Stored entries

==========

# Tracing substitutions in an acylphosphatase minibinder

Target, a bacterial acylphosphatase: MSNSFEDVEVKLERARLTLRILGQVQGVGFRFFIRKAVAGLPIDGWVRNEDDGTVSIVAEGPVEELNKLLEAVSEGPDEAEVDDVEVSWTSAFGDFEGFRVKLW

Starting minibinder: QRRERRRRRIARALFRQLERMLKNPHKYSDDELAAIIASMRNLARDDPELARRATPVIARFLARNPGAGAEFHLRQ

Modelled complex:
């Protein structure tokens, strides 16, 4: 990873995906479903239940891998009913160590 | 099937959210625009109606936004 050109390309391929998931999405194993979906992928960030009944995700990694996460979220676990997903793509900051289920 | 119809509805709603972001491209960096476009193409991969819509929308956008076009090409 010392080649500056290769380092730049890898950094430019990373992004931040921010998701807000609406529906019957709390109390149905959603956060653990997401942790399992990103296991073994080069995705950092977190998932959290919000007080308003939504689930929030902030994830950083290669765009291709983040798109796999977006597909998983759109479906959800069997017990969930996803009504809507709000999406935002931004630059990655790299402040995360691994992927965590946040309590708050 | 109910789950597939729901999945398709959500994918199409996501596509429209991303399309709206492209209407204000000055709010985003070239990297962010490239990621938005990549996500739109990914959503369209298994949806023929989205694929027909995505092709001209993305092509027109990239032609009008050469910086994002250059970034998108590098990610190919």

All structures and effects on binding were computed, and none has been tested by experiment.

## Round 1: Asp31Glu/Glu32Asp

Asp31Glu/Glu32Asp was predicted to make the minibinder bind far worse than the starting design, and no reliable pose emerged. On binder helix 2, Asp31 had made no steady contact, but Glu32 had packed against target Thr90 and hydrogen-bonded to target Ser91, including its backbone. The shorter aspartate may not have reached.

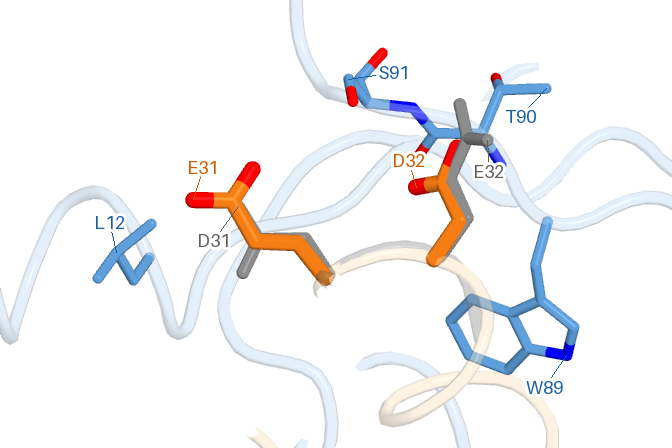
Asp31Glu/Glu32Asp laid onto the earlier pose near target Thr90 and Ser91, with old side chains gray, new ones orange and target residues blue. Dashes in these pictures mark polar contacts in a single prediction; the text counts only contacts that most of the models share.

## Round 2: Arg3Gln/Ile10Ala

==========

**WHAT YOU HAVE TO DO**:
Search the records for the string "Round" and report each line that has it.

**SOLUTION**:
## Round 1: Asp31Glu/Glu32Asp
## Round 2: Arg3Gln/Ile10Ala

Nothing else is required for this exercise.